Inspirado no conto “Shazam”, de Moacyr Scliar.
Lido em 17 de fevereiro de 2009.
No fim da exposição, o velho sentava-se em uma cadeira. Sozinho. Olhar sereno e distante.
“Que interessante isso que você tem aqui.”
“Obrigado.”
“Foi você quem fez tudo?”
“Sim, senhor. Sozinho…”
“Deve ter dado muito trabalho!”
“Ah, nem tanto!”
“Como não? Imagina o esforço e a dedicação que a pessoa precisa ter pra construir algo assim!”
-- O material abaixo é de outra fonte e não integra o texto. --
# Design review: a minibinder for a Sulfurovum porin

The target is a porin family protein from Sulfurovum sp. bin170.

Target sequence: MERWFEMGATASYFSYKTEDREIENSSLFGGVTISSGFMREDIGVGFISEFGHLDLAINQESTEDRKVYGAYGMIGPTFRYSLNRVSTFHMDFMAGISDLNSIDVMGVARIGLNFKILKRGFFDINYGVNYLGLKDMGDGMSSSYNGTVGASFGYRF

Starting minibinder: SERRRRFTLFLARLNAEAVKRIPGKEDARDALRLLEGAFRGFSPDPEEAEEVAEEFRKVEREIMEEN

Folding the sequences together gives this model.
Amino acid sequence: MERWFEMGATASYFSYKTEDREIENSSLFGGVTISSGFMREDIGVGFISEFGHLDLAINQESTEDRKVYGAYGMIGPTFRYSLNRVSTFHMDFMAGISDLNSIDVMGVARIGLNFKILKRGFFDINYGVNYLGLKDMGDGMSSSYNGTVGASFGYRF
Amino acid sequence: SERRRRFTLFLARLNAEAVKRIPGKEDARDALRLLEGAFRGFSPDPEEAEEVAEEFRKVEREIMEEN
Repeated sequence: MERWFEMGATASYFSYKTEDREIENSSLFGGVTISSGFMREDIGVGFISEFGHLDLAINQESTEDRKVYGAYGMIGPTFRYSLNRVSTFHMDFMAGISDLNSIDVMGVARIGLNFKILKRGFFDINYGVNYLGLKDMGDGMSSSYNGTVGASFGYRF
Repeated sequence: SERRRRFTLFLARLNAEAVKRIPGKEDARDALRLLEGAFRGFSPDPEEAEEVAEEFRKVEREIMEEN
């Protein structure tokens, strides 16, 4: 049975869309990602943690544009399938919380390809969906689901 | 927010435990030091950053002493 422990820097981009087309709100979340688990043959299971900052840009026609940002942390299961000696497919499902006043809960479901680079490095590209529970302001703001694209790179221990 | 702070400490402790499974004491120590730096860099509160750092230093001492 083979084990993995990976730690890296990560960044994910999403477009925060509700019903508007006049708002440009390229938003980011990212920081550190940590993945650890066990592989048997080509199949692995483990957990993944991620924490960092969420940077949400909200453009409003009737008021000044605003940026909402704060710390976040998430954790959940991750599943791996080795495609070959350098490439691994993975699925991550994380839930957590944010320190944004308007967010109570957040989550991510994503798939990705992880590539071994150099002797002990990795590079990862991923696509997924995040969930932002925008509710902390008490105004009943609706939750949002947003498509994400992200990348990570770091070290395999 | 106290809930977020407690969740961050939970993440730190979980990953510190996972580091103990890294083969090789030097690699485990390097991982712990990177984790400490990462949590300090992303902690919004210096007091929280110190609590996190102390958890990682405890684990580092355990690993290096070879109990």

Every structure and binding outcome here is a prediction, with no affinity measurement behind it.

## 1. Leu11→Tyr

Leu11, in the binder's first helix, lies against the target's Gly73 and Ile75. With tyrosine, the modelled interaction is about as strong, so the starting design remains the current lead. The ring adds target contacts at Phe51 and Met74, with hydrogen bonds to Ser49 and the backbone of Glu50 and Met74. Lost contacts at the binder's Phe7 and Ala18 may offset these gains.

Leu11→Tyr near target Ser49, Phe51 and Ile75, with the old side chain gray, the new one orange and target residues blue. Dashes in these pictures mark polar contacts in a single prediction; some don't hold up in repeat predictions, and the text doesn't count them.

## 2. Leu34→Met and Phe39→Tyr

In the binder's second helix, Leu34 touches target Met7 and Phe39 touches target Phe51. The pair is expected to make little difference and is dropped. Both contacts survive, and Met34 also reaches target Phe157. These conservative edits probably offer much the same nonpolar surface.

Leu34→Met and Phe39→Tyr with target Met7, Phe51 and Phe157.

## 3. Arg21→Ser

“Não é um trabalho tão difícil…”
“Pode até não ser. Mas não é só isso; hoje em dia as pessoas só querem construir algo que seja “útil”, que traga retorno imediato, que dê lucro, que possa ser aproveitado e medido em termos materiais. Ou, no máximo, se preocupam com a opinião dos outros, querem criar coisas “nobres e dignas”, que dêem status e repercussão na mídia… Ninguém quer fazer como você fez, com tanto capricho e esmero, só por fazer uma coisa bem feita, sem nenhum resultado em mente. Quanto mais pra coisas que são taxadas como “besteira”, “fantasia juvenil”, “fuga da realidade”… E o que você fez aqui é coisa que já não se vê mais hoje em dia, sabe? Talvez por ser alguém tão velh… Ahn… Desculpa… Eu acho que me empolguei e… Ah… Eu quis dizer alguém experiente, vivido. Quer dizer… Droga, que coisa!”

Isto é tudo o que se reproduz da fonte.